社會有機體既是歷史運動著的、不斷生成著的發展總體,又是系統的、動態復雜化關聯著的結構總體[10]。黨的二十大報告將中國式現代化精煉概括為五大特征,即人口規模巨大、全體人民共同富裕、物質文明和精神文明相協調、人與自然和諧共生、走和平發展道路。從矛盾具有普遍性這一觀點來看,中國式現代化的每一個特征都表征了一對矛盾關系,五大特征的矛盾又以層次嵌套關系構成一個整體系統。這引出了將矛盾觀與系統觀結合的必要性。從總體看待事物時,事物既是矛盾雙方的對立統一體,又是具有多層次結構、層次嵌套的系統[11-12]。楊榮剛[13] 認為,所謂“統籌兼顧”,就是堅持系統思維,運用統籌兼顧的方法謀劃發展,將經濟、政治、文化、社會和生態文明等領域作為一個有機體進行整體部署。因此,研究矛盾關系的系統性質,能夠更好地從紛繁復雜的矛盾中把握社會發展的規律。

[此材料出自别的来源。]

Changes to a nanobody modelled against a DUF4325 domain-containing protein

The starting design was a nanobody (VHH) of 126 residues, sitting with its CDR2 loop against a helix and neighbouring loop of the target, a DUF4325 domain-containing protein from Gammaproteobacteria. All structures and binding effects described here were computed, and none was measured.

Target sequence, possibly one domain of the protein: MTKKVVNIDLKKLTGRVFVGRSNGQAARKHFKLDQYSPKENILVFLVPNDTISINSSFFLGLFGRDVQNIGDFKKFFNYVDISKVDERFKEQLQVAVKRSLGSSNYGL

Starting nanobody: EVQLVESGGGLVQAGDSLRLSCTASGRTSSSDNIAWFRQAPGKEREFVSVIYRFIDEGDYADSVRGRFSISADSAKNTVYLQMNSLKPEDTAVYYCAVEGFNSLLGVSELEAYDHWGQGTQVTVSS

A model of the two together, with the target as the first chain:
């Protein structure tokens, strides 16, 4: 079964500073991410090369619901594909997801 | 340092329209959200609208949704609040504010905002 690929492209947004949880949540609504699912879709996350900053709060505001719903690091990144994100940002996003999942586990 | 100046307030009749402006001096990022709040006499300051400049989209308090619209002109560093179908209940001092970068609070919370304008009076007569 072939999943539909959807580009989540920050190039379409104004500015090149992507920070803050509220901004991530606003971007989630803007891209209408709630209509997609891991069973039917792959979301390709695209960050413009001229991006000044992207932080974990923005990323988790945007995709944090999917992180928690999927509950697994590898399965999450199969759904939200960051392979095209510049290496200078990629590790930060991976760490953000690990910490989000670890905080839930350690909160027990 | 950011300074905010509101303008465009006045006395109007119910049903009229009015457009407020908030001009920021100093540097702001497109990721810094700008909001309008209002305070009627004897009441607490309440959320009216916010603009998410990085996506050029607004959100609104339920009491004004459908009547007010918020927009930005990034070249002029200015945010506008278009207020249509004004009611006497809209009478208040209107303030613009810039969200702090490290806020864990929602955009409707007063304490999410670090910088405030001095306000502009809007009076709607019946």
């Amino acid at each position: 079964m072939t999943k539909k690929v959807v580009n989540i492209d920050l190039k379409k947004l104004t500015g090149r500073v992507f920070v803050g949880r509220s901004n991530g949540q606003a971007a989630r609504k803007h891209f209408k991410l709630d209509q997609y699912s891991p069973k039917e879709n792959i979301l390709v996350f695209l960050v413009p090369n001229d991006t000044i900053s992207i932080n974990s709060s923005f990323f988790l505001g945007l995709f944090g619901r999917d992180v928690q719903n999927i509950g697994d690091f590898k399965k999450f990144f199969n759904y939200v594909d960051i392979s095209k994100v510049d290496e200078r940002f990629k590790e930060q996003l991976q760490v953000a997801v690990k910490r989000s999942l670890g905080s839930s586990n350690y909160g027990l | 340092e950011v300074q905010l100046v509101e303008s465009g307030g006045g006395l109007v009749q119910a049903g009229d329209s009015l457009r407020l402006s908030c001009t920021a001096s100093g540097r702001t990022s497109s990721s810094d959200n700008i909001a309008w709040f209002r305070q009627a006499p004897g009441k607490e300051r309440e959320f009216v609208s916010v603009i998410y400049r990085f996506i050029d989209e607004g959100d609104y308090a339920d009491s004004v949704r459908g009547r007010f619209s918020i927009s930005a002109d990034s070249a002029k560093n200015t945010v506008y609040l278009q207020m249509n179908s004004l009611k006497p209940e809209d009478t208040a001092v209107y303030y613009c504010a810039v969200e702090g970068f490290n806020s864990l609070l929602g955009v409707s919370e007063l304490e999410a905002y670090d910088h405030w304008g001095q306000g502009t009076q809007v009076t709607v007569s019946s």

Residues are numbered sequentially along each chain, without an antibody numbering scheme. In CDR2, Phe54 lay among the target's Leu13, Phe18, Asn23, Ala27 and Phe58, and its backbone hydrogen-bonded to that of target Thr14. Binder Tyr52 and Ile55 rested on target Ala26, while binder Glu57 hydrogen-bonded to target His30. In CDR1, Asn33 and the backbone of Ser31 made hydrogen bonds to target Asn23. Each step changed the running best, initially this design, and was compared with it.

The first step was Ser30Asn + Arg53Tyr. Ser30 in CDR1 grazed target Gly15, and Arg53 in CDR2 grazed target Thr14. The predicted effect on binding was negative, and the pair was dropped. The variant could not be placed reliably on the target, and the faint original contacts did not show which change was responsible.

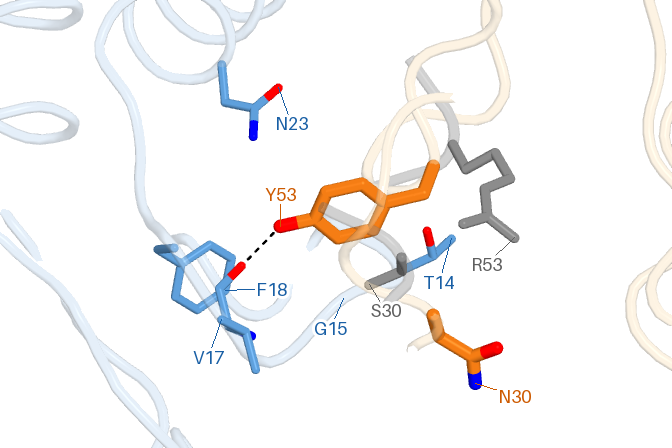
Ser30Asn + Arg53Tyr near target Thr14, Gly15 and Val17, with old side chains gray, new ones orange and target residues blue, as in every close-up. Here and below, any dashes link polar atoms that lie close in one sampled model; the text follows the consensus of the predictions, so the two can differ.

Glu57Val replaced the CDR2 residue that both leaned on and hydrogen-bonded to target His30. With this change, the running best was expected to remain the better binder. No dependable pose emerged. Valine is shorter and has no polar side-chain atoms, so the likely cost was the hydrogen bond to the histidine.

基于矛盾觀與系統觀結合的視角,本文嘗試剖析中國式現代化蘊含的矛盾關系及其系統關聯性,將中國式現代化的五大特征在理論上解構為局部富裕與共同富裕、物質文明與精神文明、人的發展與自然保護、本國福祉與他國福祉、現實情境與發展目標五對矛盾關系,并厘清其層次嵌套結構,從而加深對中國式現代化內涵的系統性理解。正如習近平總書記在審思“我們究竟需要什么樣的現代化?怎樣才能實現現代化?”時提出了一系列“現代化之問”:兩極分化還是共同富裕?物質至上還是物質精神協調發展?竭澤而漁還是人與自然和諧共生?零和博弈還是合作共贏?照抄照搬別國模式還是立足自身國情自主發展?”[14]這系列之問蘊含著深刻的矛盾性和系統性的思想,急需學術界進行深化并作出學理性闡釋。
二、哲學基礎:矛盾觀與系統觀
矛盾指的是相互依存、相互定義并且可能相互否定的對立面的統一[15]。“矛盾”一詞在中西方的古典哲學中都有所體現。《韓非子》中的楚人賣矛與盾的典故提出了經典的矛盾命題,即“夫不可陷之盾與無不陷之矛,不可同世而立”。《周易》《老子》《孫子兵法》等中國古代辯證法經典,也涉及陰陽、有無、動靜、快慢等矛盾思想[16]。在西方邏輯學體系中,亞里士多德的“無矛盾律”認為,相互矛盾的命題不會同時為真。馬克思和恩格斯[17]認為,當我們從事物的運動、變化、生命和彼此相互作用方面去考察事物時……運動本身就是矛盾。在馬克思主義哲學著作中,矛盾是辯證法中用來概括對立統一思想的重要范疇,也是“矛盾論思想”的靈魂[18]。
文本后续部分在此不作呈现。